__Instructions to follow__
Given the listing below, write out exactly the lines starting with the line that has "K to T at position 32, D" and going on through the line that has "## Candidate 6", both kept.

__Extracted entries__
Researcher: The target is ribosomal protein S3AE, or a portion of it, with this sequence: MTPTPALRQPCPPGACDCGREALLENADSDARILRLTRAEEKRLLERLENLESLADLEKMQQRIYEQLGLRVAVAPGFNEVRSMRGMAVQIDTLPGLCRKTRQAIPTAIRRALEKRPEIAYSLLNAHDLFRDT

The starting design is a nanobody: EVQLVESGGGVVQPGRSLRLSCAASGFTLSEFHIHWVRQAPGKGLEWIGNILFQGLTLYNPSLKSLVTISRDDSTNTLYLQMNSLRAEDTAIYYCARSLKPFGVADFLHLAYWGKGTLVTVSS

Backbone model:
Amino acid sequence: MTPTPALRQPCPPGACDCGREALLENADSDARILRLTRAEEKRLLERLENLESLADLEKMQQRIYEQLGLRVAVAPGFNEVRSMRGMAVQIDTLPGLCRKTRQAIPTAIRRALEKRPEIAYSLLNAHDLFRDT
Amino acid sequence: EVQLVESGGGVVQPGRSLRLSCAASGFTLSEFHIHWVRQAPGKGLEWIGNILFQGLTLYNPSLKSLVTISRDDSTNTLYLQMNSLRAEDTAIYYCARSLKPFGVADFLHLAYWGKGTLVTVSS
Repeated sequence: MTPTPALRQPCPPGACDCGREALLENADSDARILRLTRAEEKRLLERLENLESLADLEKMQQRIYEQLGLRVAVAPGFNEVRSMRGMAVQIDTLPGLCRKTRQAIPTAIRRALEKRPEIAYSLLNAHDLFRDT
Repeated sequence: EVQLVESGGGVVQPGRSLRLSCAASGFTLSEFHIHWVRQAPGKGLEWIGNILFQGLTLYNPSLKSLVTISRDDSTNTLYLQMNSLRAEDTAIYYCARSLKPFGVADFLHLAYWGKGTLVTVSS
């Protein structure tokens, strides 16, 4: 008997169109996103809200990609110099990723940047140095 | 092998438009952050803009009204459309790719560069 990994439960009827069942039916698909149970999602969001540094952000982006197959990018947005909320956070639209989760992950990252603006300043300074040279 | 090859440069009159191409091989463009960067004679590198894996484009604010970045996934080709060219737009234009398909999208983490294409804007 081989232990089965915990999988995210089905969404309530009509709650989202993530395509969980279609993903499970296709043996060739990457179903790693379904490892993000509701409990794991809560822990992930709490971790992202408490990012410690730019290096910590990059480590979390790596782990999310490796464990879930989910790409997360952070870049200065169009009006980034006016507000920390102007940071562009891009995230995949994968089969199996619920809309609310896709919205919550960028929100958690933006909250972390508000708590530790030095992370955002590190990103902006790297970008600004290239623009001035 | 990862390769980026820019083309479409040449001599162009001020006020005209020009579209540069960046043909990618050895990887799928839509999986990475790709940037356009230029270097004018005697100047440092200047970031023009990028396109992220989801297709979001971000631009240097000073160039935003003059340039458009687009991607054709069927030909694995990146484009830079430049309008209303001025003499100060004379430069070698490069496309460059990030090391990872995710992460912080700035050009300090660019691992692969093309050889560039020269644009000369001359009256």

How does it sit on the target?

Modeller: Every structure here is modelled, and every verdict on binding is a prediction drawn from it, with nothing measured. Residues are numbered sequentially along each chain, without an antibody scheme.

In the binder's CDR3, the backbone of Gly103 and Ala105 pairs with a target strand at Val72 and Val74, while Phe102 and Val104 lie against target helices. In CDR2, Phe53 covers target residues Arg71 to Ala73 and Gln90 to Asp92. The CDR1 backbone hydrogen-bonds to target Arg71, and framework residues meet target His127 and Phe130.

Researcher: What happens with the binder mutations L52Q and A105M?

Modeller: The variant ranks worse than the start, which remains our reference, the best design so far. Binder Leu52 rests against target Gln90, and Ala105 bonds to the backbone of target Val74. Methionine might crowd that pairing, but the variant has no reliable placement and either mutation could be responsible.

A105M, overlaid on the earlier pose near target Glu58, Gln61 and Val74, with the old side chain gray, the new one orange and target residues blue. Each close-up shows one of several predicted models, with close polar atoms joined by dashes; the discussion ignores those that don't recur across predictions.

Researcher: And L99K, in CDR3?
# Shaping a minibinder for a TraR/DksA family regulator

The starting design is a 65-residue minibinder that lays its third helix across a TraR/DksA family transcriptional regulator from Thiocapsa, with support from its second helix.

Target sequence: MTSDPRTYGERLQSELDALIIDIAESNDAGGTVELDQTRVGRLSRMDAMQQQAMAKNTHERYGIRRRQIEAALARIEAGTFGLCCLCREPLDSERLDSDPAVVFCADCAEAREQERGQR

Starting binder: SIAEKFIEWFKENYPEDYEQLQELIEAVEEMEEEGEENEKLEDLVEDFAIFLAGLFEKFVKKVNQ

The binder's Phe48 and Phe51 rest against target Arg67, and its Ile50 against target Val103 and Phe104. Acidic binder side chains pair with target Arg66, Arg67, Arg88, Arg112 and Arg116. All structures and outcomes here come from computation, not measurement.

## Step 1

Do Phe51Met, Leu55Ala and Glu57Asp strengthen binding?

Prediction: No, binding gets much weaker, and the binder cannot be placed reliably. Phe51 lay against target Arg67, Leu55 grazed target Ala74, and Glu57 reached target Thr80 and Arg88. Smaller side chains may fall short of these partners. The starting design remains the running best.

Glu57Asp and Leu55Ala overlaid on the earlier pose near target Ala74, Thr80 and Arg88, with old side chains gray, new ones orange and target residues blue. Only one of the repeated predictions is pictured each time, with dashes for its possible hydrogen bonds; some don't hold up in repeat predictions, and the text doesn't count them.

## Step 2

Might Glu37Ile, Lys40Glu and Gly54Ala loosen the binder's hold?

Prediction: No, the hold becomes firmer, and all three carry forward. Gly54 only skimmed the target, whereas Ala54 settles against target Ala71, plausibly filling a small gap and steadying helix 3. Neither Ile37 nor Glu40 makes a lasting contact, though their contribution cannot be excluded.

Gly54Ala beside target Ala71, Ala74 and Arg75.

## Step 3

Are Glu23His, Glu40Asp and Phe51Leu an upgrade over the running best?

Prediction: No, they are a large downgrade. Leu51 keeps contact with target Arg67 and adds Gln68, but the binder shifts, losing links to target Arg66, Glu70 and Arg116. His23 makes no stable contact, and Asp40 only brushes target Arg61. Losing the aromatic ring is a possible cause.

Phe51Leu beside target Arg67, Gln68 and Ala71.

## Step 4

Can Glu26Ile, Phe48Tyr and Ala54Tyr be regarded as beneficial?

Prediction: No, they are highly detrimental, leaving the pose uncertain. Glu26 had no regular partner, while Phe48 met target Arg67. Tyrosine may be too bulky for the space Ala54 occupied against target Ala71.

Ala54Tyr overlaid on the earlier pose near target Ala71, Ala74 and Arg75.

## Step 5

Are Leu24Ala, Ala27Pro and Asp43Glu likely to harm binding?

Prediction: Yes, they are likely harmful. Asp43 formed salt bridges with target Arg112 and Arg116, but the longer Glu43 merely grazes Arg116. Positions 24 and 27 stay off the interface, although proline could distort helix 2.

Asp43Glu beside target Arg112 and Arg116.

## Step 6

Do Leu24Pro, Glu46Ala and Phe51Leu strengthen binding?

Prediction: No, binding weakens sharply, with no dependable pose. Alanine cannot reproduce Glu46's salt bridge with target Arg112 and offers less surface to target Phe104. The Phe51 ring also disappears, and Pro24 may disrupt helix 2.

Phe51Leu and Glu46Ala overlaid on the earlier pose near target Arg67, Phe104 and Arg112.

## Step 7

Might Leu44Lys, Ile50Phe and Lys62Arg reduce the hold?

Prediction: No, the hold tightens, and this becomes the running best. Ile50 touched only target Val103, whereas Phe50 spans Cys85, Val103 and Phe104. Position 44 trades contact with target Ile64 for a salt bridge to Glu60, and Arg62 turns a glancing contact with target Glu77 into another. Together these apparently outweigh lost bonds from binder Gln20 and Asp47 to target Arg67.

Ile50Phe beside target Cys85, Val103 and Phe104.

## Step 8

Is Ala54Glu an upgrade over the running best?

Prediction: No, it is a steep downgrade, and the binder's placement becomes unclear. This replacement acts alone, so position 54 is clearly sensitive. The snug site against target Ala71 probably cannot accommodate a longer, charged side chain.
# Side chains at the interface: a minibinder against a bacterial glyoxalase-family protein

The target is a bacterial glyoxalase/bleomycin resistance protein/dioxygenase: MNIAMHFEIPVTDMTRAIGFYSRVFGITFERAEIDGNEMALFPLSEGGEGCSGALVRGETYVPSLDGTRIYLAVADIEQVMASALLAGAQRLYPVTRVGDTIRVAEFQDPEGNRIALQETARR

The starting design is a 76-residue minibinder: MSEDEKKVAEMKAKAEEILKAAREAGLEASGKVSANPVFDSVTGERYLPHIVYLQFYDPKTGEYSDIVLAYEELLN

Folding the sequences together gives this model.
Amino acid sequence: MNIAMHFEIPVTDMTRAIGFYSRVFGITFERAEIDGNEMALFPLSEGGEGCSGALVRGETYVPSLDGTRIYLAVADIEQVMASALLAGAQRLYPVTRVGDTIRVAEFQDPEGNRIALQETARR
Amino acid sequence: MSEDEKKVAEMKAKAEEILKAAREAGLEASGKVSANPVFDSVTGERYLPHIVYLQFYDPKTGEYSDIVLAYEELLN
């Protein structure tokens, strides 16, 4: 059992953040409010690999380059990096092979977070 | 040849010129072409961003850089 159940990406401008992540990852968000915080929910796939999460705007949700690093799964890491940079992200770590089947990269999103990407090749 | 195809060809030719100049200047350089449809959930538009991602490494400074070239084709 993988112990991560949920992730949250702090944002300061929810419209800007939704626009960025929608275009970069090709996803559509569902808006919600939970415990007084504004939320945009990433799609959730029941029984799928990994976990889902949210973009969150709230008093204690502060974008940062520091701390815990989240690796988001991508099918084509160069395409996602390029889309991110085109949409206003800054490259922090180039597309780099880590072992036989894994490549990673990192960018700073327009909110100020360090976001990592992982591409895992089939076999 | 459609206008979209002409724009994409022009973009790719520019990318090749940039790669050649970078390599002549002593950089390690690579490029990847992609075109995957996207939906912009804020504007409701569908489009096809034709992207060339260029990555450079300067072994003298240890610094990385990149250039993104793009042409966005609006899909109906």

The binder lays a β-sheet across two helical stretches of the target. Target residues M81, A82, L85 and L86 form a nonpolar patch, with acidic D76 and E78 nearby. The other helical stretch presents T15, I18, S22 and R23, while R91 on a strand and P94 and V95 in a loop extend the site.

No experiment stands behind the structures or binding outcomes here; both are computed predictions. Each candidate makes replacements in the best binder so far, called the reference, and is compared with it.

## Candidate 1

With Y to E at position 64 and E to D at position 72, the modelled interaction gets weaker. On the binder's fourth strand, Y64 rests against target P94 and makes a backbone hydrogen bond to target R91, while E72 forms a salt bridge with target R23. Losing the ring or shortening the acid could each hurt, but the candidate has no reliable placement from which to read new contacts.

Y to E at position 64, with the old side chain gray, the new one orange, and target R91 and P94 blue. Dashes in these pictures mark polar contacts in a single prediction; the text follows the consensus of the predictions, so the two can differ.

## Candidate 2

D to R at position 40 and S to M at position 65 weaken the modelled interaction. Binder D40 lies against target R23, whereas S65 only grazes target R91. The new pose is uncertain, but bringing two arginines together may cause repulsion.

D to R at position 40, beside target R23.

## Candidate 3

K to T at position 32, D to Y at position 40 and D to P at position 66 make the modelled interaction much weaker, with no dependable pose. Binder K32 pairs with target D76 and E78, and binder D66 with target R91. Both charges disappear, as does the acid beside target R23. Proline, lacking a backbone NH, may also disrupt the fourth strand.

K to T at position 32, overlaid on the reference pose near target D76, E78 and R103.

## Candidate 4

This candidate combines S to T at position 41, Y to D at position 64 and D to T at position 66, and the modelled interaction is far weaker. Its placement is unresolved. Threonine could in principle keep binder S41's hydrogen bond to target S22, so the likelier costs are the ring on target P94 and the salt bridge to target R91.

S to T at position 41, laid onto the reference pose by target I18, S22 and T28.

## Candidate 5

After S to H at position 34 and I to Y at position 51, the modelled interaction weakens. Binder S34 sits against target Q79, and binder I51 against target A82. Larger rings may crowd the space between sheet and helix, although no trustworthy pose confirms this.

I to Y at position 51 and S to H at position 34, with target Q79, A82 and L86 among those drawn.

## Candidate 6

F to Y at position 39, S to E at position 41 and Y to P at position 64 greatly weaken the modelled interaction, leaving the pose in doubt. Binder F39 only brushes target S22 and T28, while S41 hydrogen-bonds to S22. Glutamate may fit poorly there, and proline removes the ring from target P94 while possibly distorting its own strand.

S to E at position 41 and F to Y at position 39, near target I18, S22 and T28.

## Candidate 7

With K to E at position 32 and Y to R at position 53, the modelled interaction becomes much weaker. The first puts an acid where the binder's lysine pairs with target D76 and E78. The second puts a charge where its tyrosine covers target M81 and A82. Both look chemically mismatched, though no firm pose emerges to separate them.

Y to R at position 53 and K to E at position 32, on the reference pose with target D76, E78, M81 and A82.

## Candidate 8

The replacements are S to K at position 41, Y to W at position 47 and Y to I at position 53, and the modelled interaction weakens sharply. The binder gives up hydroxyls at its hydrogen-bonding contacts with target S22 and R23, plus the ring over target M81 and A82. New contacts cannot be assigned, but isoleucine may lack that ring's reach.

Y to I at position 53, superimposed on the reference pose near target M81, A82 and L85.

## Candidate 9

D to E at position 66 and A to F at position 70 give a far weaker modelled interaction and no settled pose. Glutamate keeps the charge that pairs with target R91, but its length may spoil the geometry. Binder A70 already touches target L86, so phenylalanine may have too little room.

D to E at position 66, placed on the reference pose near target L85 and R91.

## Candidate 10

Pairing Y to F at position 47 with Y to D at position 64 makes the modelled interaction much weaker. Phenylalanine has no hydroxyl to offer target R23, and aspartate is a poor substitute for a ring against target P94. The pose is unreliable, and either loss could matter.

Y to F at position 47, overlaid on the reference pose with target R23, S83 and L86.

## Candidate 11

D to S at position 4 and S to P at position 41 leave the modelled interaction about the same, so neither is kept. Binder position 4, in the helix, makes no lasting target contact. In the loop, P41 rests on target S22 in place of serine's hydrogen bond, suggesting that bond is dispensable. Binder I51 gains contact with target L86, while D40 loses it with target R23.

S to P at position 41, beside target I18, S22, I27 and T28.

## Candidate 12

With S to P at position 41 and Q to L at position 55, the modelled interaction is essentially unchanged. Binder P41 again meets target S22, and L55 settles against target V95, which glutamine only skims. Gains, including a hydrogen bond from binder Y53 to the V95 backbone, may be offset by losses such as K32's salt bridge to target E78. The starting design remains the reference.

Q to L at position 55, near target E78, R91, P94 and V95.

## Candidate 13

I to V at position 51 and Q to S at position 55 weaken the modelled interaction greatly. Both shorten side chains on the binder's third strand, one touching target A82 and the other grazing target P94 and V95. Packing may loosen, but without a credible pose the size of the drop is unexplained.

__Final answer__
K to T at position 32, D to Y at position 40 and D to P at position 66 make the modelled interaction much weaker, with no dependable pose. Binder K32 pairs with target D76 and E78, and binder D66 with target R91. Both charges disappear, as does the acid beside target R23. Proline, lacking a backbone NH, may also disrupt the fourth strand.

K to T at position 32, overlaid on the reference pose near target D76, E78 and R103.

## Candidate 4

This candidate combines S to T at position 41, Y to D at position 64 and D to T at position 66, and the modelled interaction is far weaker. Its placement is unresolved. Threonine could in principle keep binder S41's hydrogen bond to target S22, so the likelier costs are the ring on target P94 and the salt bridge to target R91.

S to T at position 41, laid onto the reference pose by target I18, S22 and T28.

## Candidate 5

After S to H at position 34 and I to Y at position 51, the modelled interaction weakens. Binder S34 sits against target Q79, and binder I51 against target A82. Larger rings may crowd the space between sheet and helix, although no trustworthy pose confirms this.

I to Y at position 51 and S to H at position 34, with target Q79, A82 and L86 among those drawn.

## Candidate 6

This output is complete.